I noticed that Groovy and Java versions in the Groovy test runner are outdated (Groovy 3 and Java 11), so no recent features are supported, like records or switch expressions.
Updating both is quite an endeavor:
Groovy 4 requires JDK 16+ to build
Groovy changed its package groupId since version 4
Groovy deprecated groovy-all activate since version 4
The Spock version is also dependent on the Groovy version.
But since groovy-test-runner is pretty independent of exercises’ Gradle configs (it runs on maven with its own pre-downloaded list of dependencies), I think it should be possible to bump the runner first (and have the exercise dependency update PR ready too to merge shortly after).
There aren’t any deprecated language features, at least according to the release notes.
Does anyone have any concerns already?
I’m planning to at least check reference Groovy exercises solutions to pass the tests to get some estimate of backwards compatibility.
P.S. When running locally, I have a little issue with list-ops reference solution, but according to stackoverflow, it’s related to JDK flavor, not Groovy or Spock version.
And now the last remaining part: bumping the Docker JDK version to make the latest Java features like records available.

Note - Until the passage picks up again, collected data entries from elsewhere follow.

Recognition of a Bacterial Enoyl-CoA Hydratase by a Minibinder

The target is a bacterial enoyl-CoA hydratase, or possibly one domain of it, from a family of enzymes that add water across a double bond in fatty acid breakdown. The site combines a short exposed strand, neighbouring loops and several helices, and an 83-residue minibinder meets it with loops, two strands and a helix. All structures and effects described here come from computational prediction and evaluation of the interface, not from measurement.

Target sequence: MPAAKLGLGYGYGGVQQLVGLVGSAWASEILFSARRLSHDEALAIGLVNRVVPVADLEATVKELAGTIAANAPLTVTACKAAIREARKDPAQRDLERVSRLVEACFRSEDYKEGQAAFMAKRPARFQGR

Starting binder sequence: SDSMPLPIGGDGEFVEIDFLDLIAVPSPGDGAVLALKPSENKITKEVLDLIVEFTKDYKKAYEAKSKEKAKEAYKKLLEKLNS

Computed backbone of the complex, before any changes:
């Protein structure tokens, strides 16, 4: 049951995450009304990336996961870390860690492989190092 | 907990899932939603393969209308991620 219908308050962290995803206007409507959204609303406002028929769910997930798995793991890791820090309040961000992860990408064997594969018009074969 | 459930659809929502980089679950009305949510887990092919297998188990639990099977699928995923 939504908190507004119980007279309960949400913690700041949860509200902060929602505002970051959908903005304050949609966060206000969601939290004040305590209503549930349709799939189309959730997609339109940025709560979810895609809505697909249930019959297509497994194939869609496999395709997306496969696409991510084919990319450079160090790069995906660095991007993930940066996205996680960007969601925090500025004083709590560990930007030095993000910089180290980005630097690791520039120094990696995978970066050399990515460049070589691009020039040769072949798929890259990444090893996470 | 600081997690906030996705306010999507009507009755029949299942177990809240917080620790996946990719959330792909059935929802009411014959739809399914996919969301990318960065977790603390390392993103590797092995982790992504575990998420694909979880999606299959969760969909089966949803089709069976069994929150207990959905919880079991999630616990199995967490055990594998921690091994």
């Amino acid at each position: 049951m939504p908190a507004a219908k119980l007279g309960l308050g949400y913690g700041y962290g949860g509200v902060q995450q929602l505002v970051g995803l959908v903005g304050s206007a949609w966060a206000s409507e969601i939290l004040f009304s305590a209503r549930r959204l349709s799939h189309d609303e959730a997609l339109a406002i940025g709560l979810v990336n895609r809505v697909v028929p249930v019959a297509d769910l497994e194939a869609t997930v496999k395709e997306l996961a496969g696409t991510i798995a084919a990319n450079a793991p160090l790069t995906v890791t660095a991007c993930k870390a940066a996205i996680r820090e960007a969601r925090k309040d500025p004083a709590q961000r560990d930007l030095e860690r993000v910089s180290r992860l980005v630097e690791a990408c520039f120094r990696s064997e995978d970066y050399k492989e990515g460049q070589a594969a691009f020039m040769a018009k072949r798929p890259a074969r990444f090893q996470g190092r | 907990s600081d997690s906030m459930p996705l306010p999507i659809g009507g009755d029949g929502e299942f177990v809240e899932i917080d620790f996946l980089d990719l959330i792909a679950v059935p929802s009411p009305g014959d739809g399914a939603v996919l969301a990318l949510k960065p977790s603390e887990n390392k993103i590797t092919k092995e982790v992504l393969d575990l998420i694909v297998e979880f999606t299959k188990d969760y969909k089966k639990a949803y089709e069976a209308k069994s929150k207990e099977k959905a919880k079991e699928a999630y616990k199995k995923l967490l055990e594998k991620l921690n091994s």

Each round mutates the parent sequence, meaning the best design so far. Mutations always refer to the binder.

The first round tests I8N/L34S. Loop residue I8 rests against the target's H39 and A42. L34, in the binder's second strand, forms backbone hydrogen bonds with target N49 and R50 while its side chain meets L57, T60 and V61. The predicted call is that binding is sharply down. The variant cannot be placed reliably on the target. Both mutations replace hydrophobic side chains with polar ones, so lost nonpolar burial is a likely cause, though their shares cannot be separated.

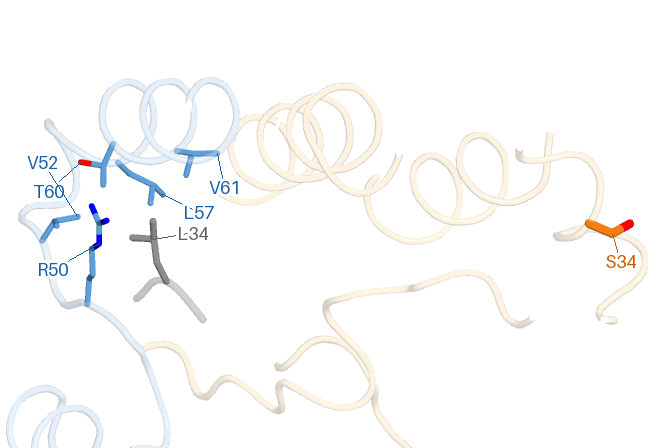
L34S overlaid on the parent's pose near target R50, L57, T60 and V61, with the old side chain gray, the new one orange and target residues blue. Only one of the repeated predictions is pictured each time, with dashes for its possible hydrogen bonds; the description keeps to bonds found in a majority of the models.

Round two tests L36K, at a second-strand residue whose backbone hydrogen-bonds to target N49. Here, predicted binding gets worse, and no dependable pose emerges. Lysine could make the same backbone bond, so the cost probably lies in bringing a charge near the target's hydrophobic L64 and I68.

There are a few issues, though:
latest available maven:<...>-jdk-<...> (the flavor the runner currently uses) is Java 14
latest available slim image is 3.8.5-openjdk-17-slim, but the base openJDK image has been deprecated
This smells like something to do with the test runner not having internet in production.
The very last comment in [MNG-7713] Drop option legacy-local-repository - ASF JIRA also suggests something regarding internet access, but I just ran ./bin/run-reference-solution-tests-in-docker.sh (without re-building the Docker image) on my laptop with WiFi turned off, and it didn’t fail. And there’s already a --offline flag in the maven command. Am I missing something?
There can just be a lot of subtleties. For example, for Elixir, you have to give it a network device to detect (but no actual internet), otherwise it hangs for 20 seconds waiting for network.
If it’s not doing anything harmful, I’d just leave it personally. Chesterton’s Fence etc. But if it’s causing a problem, we can investigate more.
Is there a way to simulate the test runner environment as on the website or run it one-off with a different Docker image?
Git history (Switch to Maven by andreaTP · Pull Request #18 · exercism/groovy-test-runner · GitHub) says -llr was added in a single commit with maven migration, so it must have been somehow tested while working on that commit
I did some more reading on the -llr flag, and some sources suggest the flag might be needed on environments with multiple Maven processes might run simultaneously, but I guess that’s not the case for the test runner, right?
Before I create a roll-back PR: is the new image pushed to the workers automatically? Or is it expected to have a few timeouts once the image is updated?